┌──

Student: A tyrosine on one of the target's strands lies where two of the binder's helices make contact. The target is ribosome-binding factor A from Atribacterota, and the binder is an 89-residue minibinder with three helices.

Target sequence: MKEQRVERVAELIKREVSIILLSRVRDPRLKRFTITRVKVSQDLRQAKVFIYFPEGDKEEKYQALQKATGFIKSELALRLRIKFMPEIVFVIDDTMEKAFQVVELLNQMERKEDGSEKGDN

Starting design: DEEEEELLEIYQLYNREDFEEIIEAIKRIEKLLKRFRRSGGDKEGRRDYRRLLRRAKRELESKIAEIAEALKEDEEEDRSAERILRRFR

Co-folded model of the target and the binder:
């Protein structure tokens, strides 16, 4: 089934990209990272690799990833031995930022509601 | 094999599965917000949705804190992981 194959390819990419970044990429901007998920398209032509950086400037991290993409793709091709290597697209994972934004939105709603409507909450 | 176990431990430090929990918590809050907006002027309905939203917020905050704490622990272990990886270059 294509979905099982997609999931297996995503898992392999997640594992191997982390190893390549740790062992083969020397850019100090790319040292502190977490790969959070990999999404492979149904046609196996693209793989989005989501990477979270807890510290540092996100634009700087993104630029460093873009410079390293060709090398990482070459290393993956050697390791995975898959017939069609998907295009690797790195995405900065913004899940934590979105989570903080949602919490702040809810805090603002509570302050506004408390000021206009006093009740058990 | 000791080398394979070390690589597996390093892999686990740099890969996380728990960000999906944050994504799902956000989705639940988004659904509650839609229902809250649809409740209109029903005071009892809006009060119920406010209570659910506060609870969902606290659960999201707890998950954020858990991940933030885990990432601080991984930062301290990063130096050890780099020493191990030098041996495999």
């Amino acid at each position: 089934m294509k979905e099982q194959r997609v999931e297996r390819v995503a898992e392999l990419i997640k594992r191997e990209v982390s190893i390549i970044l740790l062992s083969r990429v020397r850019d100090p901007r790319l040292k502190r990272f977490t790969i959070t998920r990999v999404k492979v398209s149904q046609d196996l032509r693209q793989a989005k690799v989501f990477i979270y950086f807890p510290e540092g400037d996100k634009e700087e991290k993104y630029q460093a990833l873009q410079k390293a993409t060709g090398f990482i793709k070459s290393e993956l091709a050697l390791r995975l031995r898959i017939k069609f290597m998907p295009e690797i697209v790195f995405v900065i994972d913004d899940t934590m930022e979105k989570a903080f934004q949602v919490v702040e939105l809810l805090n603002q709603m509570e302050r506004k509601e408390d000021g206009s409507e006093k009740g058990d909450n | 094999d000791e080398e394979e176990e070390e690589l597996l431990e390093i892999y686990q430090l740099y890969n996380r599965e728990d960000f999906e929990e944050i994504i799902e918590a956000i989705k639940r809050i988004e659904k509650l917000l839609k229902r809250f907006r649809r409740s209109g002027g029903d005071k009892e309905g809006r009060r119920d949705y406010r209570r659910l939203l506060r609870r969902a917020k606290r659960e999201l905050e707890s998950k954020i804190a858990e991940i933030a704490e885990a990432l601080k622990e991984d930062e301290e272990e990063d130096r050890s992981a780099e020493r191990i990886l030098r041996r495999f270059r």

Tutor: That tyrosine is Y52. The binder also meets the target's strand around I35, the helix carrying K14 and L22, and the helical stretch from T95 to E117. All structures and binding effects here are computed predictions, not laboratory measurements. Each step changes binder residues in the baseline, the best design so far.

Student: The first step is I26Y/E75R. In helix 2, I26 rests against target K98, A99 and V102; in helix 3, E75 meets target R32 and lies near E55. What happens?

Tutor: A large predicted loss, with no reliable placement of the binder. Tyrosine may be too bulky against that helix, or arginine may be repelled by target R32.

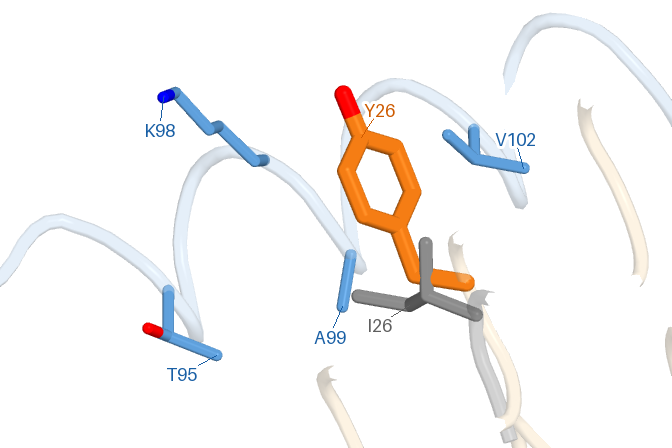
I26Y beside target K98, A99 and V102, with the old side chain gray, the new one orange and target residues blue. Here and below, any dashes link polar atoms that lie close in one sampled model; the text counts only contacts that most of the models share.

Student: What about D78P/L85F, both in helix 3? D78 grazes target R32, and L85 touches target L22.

└──

**TASK BRIEF:** For this exercise, copy every line of the data that holds "Tutor".

**TASK SOLUTION:**
Tutor: That tyrosine is Y52. The binder also meets the target's strand around I35, the helix carrying K14 and L22, and the helical stretch from T95 to E117. All structures and binding effects here are computed predictions, not laboratory measurements. Each step changes binder residues in the baseline, the best design so far.
Tutor: A large predicted loss, with no reliable placement of the binder. Tyrosine may be too bulky against that helix, or arginine may be repelled by target R32.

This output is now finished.